Document Type : Research Paper

Authors

Abstract

 
Journal of Accounting Advances (J.A.A)
Vol. 6, No. 1, 2014, Ser. 66/3
 
 
Extended Abstract
 
Effect of Characteristics of Firms on Calculated Expected Return of Composite Implied Cost of Capital (CICC)
 
Dr. D. Forughi                        R. Matin Nezhad
University of Isfahan
 
Introduction
       One of the important factors in making investment decisions is paying attention to return on investment. Thus financial researchers are always looking for models to predict return on investment for future periods with greater confidence. In this regard, we can refer to Capital Asset Pricing Model (CAPM), one-factor models and multifactorial models. Until now, all of these models have faced much criticism and lost their popularity. So activists in the stock market need a better model to estimate the expected rate of return on equity. Blume and Friend first cited that realized returns are not a suitable index of expected returns. Recently following this view, Hu et al. (2012) provided a new method for calculating the expected rate of returns, that is, Composite Implied Cost of Capital (CICC).
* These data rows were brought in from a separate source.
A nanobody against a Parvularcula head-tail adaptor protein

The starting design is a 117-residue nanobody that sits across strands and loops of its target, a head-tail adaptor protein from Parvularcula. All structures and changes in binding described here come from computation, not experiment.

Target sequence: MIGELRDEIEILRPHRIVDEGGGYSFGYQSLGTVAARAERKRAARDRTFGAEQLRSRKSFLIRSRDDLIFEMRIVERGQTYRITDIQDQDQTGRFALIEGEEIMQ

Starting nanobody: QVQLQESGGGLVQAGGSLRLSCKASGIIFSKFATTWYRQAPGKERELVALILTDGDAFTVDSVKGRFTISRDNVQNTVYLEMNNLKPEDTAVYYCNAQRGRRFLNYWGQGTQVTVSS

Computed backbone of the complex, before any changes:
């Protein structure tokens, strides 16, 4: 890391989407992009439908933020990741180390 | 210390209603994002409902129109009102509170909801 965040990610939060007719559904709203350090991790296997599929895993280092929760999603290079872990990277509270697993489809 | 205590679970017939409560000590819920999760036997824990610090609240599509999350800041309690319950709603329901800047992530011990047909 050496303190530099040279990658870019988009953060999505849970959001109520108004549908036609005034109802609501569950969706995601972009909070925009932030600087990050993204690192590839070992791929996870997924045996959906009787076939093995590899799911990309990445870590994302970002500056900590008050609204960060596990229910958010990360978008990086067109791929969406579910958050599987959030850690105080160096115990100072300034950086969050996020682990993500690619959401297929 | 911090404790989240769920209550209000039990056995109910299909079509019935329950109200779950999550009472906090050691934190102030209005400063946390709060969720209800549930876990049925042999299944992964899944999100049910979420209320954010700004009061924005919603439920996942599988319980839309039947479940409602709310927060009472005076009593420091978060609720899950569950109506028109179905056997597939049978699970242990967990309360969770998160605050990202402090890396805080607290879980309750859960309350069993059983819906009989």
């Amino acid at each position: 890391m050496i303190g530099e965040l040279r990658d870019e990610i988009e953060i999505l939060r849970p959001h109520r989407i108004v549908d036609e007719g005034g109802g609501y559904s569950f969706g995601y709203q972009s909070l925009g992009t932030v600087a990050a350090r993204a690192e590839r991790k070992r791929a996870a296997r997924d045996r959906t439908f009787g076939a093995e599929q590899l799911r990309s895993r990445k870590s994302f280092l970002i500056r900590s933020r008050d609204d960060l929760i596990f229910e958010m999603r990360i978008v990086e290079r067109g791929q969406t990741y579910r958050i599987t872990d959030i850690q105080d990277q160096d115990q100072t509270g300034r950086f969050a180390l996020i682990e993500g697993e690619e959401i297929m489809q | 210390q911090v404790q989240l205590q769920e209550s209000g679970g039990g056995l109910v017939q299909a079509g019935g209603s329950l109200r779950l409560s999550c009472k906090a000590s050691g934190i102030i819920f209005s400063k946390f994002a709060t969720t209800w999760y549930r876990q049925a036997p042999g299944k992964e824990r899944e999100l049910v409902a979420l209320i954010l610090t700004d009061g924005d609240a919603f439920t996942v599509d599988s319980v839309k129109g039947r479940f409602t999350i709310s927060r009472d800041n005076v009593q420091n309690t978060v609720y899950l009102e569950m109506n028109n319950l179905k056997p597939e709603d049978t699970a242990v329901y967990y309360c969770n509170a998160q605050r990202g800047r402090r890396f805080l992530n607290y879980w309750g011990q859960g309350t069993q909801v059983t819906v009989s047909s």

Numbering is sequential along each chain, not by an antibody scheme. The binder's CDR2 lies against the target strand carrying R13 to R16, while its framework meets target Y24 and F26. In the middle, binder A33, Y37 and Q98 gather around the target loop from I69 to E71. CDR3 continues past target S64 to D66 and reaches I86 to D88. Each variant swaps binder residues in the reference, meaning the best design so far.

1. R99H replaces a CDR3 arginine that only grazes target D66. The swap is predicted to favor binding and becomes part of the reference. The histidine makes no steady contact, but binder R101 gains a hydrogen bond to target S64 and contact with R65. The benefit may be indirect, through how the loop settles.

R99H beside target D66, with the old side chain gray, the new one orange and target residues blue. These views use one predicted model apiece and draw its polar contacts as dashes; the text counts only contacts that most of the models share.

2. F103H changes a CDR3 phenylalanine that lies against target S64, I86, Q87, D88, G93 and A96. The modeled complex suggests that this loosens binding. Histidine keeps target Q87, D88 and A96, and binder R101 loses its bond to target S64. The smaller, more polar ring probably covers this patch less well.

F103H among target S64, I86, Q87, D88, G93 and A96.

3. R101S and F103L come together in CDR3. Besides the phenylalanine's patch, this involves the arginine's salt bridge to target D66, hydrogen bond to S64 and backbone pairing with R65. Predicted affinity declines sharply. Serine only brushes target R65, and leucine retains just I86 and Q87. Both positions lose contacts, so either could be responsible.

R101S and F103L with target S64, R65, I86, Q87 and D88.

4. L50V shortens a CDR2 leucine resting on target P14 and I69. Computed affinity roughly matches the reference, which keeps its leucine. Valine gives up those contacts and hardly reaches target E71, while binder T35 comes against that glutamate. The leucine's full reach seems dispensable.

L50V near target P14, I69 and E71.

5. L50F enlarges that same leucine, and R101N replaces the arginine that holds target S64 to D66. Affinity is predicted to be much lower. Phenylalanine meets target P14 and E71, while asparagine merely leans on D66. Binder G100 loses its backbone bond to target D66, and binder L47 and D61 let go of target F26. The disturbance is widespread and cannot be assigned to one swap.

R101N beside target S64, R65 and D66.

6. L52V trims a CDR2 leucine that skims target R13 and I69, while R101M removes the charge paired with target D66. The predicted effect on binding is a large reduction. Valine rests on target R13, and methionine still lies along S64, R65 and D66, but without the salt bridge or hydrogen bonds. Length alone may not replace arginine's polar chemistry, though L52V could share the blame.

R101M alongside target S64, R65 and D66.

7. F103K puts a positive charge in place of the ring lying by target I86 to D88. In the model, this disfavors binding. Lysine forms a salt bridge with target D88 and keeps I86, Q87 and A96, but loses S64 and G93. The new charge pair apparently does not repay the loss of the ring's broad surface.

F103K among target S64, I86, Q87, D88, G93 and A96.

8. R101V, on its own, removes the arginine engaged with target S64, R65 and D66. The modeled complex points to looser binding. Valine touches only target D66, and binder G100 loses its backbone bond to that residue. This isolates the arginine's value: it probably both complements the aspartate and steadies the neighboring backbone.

Method of CICC needs to forecast earnings and used earning forecast model proposed by Hu et al. (2012), to protect results from biased management. This method has a nonlinear structure and a long-term look to returns on investments. Finally this paper studies the relationship between expected returns of method CICC with firm characteristics.
 
Research Questions or hypothesis
       The main purpose of this study is calculate the expected rate of returns for shareholders based on the method of Composite Implied Cost of Capital (CICC) and also reviews the effect of firm characteristics (Size, book-to-market, asset growth rate and financial leverage) on return mentioned. Hypothesis states firm characteristics affect expected rate of return of CICC method significantly.
 
Methods 
       The methodological approach is based on models suggested by Hou et al. The model is estimated using data of 80 companies listed in Tehran Stock Exchange during the period 1380 to 1390. Eviews 7 and Excel software and also simulated models of the expected rate of returns, and the Java programming language were used to analyze the data.
 
Results
       The empirical evidence shows the relationship between size, book-to-market and financial leverage with expected returns of method CICC is positive and significant. Also the relationship between assets growth rate and returns mentioned is negative and significant. 
 
Conclusion
       Findings suggest expected returns rate calculated through CICC is related significantly to characteristics of firm and means expected returns rate of method CICC is the relevant expected returns rate.